>>
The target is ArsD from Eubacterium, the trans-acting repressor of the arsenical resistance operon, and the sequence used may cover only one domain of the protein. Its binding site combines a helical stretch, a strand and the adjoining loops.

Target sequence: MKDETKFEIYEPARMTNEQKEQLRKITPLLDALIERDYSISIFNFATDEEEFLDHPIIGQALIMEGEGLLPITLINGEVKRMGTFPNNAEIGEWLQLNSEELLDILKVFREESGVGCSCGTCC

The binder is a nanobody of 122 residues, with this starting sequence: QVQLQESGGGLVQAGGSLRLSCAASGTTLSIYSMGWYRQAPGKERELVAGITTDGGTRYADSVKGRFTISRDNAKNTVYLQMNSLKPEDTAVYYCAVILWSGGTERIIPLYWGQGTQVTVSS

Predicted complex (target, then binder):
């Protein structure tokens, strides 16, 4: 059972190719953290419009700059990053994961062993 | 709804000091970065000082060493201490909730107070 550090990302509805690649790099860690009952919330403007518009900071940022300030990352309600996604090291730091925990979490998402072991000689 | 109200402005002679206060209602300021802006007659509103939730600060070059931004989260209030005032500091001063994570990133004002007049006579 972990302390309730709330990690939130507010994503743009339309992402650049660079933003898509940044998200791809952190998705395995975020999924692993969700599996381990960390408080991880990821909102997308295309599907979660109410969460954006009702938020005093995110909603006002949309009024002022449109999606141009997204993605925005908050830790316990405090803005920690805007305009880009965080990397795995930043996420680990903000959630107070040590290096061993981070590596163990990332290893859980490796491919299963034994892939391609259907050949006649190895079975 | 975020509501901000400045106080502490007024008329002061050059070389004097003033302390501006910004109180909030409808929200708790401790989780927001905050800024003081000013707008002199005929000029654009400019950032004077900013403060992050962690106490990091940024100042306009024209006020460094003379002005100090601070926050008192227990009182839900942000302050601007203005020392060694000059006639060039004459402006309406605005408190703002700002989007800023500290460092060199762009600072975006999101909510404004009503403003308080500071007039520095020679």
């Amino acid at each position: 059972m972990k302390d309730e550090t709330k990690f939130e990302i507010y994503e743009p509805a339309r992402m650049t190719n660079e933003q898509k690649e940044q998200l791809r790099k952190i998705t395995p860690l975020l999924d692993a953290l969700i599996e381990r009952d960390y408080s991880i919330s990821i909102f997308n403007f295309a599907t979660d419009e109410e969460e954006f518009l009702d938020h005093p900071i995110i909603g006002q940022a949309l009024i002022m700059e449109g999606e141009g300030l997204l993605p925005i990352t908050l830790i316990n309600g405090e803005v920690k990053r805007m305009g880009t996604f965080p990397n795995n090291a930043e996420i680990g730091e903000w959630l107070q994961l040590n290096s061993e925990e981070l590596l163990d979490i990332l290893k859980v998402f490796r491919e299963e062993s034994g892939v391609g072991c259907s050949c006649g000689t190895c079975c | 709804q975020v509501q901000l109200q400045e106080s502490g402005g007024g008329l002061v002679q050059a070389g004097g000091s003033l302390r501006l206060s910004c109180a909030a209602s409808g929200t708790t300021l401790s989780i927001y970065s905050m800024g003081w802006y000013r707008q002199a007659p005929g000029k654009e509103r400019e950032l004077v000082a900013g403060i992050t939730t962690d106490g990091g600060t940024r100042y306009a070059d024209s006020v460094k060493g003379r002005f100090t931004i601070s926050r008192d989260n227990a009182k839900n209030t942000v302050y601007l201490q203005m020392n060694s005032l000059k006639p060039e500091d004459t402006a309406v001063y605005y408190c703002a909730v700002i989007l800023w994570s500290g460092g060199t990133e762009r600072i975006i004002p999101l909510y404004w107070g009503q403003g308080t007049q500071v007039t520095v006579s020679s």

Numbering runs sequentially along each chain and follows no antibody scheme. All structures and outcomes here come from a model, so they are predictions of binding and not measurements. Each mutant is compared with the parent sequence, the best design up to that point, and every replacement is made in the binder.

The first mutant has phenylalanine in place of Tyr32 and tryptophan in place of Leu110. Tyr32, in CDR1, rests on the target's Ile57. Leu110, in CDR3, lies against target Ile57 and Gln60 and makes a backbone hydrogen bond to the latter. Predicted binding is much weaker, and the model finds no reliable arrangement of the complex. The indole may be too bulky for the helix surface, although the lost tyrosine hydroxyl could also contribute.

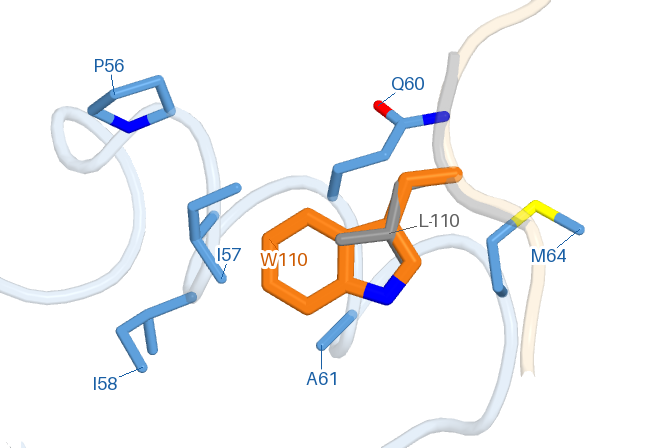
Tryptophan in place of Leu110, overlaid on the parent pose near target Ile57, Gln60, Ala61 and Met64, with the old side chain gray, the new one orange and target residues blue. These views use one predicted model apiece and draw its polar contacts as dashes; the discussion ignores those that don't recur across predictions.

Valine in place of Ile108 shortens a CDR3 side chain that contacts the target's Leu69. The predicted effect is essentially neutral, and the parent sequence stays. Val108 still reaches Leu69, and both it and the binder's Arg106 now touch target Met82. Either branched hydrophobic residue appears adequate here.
<<
Send back exactly, with nothing added, the lines from the first line of the material above through the line holding "Predicted complex (target, then"; both ends are included.

## Exercise result
The target is ArsD from Eubacterium, the trans-acting repressor of the arsenical resistance operon, and the sequence used may cover only one domain of the protein. Its binding site combines a helical stretch, a strand and the adjoining loops.

Target sequence: MKDETKFEIYEPARMTNEQKEQLRKITPLLDALIERDYSISIFNFATDEEEFLDHPIIGQALIMEGEGLLPITLINGEVKRMGTFPNNAEIGEWLQLNSEELLDILKVFREESGVGCSCGTCC

The binder is a nanobody of 122 residues, with this starting sequence: QVQLQESGGGLVQAGGSLRLSCAASGTTLSIYSMGWYRQAPGKERELVAGITTDGGTRYADSVKGRFTISRDNAKNTVYLQMNSLKPEDTAVYYCAVILWSGGTERIIPLYWGQGTQVTVSS

Predicted complex (target, then binder):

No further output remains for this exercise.